**What to produce**
The lines to copy are those in the records below that hold the word "transferase".

**Available records**
------------------------------------------------

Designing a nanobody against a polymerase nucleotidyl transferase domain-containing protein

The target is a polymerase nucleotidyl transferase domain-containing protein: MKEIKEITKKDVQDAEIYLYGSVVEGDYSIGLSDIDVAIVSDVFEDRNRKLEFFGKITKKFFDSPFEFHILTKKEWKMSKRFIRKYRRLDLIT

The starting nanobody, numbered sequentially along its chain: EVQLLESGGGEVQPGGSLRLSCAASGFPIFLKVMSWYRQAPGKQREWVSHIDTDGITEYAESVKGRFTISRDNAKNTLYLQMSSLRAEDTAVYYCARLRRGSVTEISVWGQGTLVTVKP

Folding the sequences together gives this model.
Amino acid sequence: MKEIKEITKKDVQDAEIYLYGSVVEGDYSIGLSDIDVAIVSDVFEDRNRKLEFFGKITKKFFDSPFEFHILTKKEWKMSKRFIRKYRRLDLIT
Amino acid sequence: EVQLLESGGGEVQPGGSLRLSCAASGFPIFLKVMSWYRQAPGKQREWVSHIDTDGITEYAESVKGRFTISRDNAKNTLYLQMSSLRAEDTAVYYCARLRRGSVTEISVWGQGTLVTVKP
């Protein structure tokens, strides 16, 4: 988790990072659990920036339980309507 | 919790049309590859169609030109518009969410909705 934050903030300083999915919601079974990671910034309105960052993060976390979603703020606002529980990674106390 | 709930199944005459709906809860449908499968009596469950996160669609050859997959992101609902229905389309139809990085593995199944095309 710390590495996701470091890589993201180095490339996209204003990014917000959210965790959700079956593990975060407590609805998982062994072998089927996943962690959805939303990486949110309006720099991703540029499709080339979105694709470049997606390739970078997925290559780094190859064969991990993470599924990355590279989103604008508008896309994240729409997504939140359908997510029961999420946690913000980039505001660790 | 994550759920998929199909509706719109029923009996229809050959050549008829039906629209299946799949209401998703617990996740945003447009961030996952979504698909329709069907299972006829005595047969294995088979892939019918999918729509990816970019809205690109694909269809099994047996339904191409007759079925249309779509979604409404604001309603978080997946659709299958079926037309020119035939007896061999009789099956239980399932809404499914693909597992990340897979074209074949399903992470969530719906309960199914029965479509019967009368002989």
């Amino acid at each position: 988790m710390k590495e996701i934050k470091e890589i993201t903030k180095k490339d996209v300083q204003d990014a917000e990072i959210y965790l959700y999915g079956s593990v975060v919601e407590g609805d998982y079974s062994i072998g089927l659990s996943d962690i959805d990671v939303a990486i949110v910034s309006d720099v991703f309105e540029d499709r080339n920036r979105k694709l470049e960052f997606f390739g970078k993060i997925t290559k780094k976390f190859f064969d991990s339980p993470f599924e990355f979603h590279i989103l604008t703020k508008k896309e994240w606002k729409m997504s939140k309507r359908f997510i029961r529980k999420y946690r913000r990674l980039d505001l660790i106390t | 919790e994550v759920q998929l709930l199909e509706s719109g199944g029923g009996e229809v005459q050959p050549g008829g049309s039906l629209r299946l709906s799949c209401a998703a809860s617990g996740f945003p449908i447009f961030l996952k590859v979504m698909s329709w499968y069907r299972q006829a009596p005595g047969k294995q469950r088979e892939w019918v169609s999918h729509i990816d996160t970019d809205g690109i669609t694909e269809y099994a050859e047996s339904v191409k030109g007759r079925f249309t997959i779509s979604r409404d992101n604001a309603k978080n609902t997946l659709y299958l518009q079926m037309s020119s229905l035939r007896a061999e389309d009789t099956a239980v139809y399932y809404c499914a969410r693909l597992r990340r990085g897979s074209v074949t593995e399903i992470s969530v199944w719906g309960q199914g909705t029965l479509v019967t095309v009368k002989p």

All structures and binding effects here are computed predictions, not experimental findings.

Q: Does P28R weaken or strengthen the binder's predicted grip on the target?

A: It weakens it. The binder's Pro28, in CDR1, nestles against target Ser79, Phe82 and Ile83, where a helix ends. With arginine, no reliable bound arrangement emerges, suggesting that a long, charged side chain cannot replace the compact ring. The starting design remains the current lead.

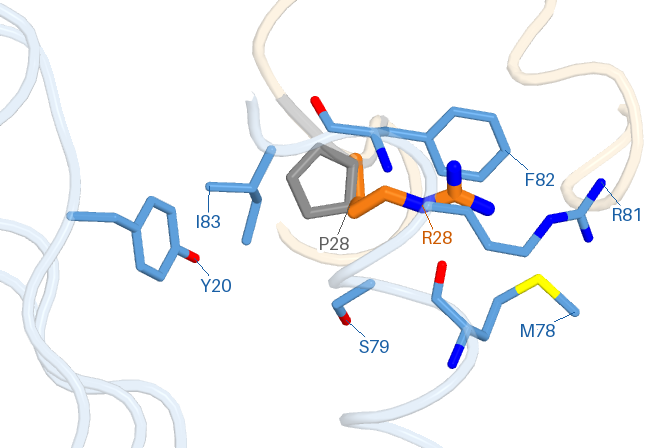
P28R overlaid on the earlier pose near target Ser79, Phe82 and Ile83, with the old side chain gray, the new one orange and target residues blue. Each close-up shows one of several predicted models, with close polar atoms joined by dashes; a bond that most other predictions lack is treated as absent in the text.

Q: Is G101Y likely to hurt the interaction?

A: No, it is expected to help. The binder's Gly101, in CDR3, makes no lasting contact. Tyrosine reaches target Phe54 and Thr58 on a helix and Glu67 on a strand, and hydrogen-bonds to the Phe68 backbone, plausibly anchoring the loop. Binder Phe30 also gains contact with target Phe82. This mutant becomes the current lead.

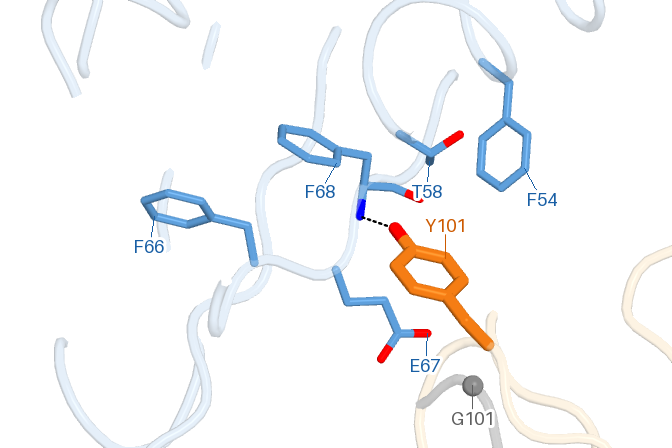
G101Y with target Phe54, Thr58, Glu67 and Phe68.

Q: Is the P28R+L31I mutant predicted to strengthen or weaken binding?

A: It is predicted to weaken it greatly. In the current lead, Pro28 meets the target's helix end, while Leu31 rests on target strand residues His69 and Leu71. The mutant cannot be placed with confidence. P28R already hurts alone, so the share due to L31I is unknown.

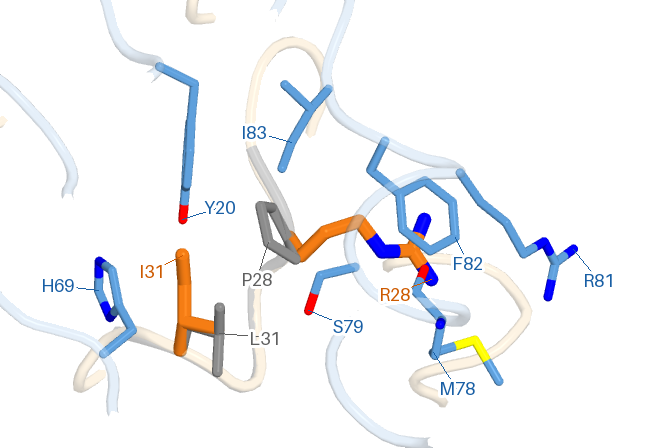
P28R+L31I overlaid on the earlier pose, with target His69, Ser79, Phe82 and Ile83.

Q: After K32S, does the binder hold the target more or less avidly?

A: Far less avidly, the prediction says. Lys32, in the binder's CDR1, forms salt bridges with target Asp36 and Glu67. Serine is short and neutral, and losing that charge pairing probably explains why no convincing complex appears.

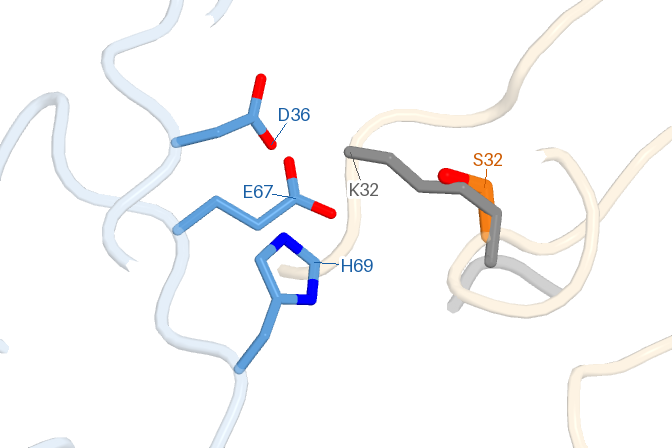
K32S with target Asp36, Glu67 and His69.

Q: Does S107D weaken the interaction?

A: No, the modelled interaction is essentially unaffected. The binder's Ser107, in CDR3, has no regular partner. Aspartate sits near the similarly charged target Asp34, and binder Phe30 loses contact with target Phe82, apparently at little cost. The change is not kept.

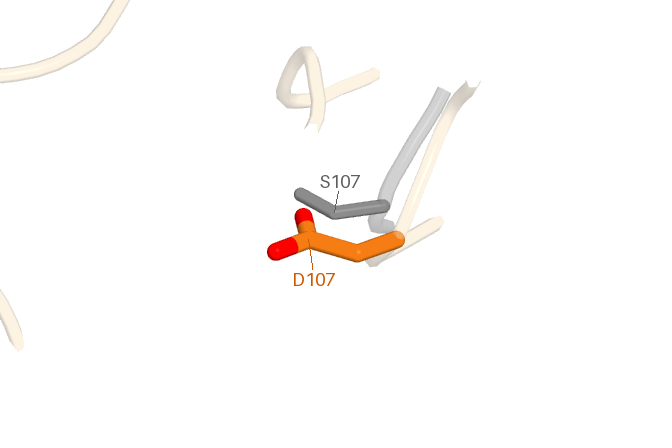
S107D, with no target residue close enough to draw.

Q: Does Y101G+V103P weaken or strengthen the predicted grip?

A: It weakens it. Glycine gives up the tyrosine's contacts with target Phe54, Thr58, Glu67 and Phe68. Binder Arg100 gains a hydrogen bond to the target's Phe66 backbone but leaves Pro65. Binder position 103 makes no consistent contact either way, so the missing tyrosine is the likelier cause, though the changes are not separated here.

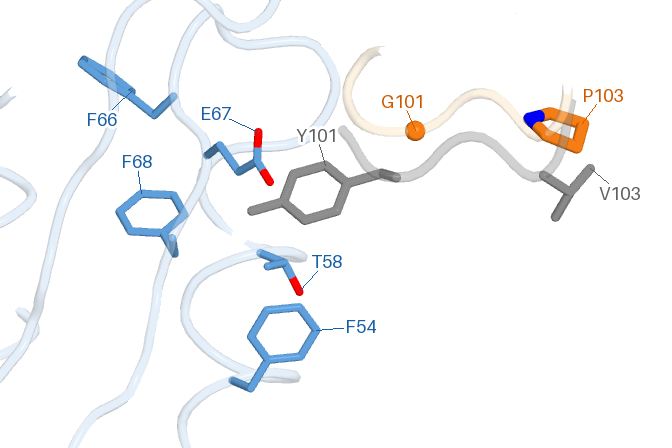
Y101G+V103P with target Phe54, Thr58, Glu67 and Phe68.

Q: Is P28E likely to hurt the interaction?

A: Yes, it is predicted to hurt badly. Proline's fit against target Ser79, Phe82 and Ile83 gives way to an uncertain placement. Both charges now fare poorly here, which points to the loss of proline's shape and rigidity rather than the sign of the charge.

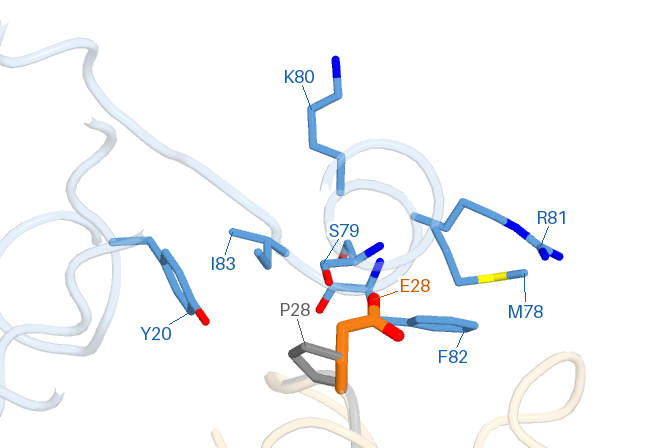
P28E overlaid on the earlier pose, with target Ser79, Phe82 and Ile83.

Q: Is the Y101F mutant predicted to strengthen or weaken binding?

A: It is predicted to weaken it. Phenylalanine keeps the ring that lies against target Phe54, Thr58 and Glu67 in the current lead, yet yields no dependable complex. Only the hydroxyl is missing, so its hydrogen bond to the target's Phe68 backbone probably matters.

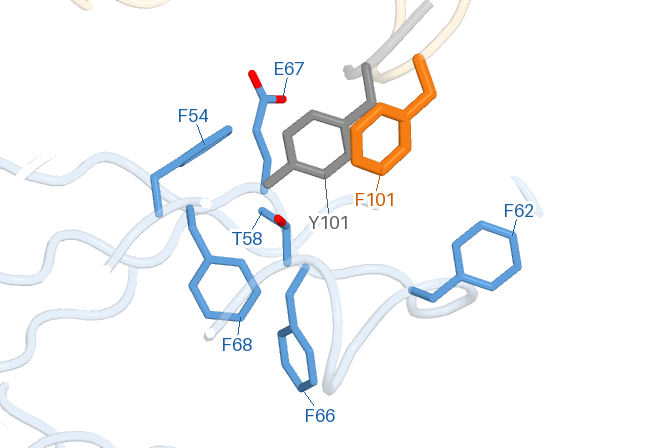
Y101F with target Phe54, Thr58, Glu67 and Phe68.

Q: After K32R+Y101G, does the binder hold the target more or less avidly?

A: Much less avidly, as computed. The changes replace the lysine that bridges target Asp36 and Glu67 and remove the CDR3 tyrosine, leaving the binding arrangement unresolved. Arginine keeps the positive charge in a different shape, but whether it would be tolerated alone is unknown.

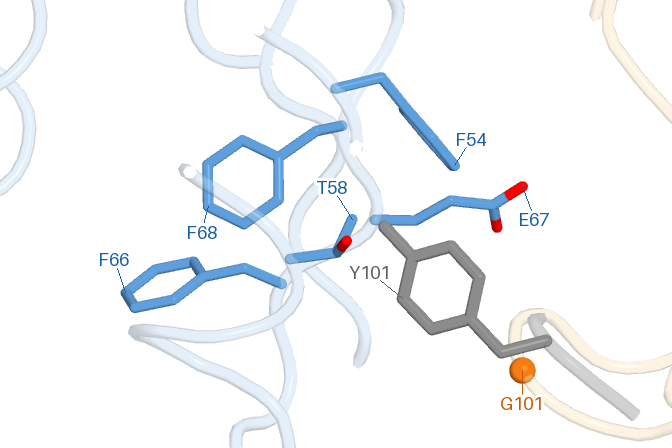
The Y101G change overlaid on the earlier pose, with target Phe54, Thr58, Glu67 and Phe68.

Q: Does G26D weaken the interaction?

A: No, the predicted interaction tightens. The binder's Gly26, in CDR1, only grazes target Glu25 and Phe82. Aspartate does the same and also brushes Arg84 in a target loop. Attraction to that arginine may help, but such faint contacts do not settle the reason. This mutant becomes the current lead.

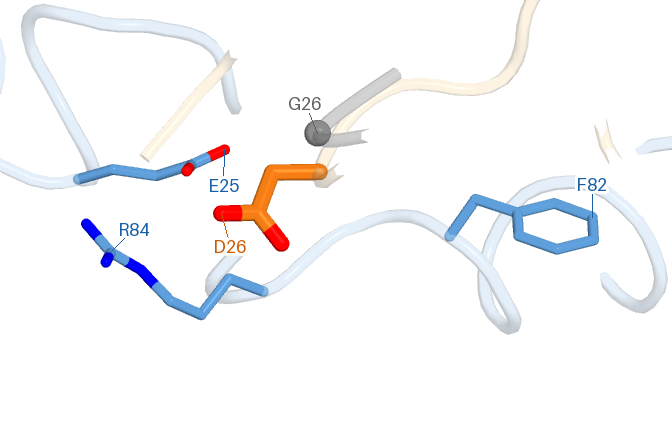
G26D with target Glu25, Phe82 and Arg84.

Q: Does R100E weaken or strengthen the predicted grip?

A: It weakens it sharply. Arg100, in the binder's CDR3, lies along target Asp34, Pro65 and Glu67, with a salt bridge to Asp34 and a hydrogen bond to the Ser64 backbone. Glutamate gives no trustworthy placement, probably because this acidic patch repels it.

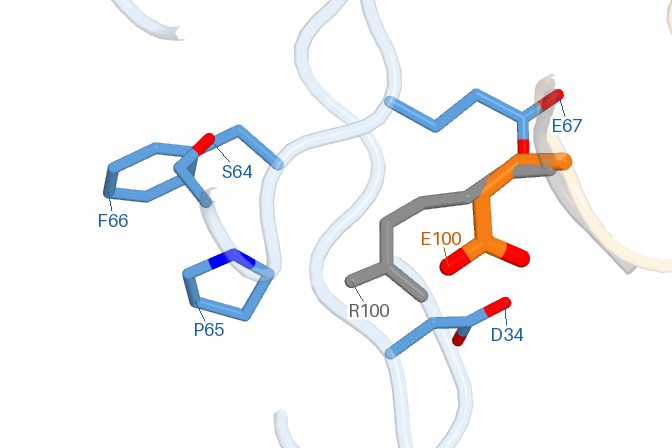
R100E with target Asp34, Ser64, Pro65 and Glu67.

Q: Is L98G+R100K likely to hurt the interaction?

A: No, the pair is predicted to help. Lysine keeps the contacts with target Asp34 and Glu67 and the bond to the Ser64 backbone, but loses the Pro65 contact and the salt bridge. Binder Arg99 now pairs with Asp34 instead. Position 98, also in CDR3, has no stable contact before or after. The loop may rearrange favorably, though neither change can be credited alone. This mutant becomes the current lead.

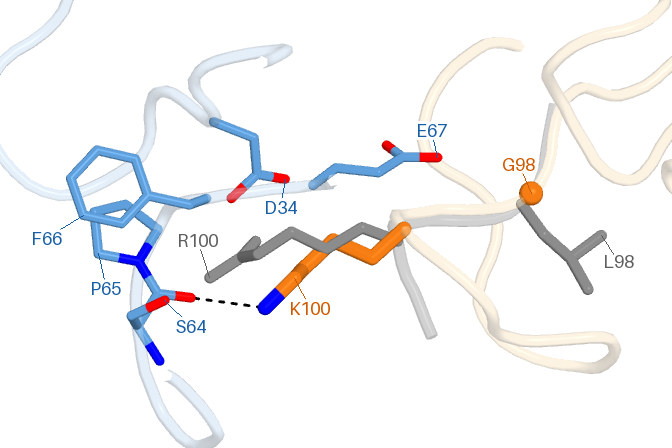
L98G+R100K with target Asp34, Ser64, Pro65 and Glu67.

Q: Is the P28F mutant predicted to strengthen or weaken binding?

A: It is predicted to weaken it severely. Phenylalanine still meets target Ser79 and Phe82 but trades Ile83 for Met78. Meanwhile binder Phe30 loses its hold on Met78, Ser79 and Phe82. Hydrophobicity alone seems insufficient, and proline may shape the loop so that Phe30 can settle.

------------------------------------------------

**Your response**
Designing a nanobody against a polymerase nucleotidyl transferase domain-containing protein
The target is a polymerase nucleotidyl transferase domain-containing protein: MKEIKEITKKDVQDAEIYLYGSVVEGDYSIGLSDIDVAIVSDVFEDRNRKLEFFGKITKKFFDSPFEFHILTKKEWKMSKRFIRKYRRLDLIT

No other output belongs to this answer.